═════ Supplied material

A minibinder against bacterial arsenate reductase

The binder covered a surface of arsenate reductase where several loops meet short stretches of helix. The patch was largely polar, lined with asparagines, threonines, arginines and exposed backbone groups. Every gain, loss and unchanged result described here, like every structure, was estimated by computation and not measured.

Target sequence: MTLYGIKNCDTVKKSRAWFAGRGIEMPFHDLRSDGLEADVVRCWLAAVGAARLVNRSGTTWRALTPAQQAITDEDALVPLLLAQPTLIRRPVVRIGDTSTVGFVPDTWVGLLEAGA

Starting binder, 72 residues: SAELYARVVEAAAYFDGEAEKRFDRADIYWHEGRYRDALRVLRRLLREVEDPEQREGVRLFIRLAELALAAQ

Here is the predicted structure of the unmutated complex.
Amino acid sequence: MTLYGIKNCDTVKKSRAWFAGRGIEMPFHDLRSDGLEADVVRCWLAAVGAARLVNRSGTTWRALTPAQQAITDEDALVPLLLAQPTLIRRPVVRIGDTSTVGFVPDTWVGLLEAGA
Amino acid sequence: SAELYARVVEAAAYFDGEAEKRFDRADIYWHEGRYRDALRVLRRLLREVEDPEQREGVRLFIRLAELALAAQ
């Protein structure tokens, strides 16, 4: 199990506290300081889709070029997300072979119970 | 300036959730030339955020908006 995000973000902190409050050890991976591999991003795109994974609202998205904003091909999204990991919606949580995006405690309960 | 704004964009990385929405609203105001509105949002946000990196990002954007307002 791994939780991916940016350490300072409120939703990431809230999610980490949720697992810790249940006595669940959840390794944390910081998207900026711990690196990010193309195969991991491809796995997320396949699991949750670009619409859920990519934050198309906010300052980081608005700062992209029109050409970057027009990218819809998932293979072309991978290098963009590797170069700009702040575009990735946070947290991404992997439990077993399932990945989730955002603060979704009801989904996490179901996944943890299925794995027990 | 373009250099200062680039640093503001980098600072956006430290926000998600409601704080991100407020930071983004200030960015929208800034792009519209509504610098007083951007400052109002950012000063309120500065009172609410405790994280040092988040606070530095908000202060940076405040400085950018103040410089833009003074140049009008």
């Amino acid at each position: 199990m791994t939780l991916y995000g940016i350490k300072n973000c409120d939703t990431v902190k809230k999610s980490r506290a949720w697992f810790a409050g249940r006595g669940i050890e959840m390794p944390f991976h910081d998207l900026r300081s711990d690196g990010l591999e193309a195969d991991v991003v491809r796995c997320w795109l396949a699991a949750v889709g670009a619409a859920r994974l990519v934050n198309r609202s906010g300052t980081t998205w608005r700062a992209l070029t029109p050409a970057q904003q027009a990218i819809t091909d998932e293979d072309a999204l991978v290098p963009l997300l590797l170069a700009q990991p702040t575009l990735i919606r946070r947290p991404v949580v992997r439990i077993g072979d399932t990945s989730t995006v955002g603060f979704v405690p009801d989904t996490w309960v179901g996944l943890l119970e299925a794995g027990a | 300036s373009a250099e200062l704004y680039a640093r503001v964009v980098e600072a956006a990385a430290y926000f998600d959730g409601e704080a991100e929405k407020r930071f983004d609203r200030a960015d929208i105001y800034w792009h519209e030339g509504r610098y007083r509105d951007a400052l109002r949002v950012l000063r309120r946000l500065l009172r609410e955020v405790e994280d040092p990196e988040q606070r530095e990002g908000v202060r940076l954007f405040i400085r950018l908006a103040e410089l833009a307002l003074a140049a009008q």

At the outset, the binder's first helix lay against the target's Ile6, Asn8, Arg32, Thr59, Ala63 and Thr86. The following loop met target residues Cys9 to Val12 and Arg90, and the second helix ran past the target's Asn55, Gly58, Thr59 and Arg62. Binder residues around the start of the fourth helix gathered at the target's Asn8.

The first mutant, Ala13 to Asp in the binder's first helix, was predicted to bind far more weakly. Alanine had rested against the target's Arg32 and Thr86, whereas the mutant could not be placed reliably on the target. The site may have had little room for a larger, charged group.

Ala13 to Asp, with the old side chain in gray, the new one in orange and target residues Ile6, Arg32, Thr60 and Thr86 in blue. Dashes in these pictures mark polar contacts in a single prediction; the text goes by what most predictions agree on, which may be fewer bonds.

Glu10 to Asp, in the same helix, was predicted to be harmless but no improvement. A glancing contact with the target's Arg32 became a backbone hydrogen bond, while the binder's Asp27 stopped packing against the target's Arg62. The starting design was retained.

══════════

Brief
Extract each line from the entries above that contains the string "arsenate".

Task response
A minibinder against bacterial arsenate reductase
The binder covered a surface of arsenate reductase where several loops meet short stretches of helix. The patch was largely polar, lined with asparagines, threonines, arginines and exposed backbone groups. Every gain, loss and unchanged result described here, like every structure, was estimated by computation and not measured.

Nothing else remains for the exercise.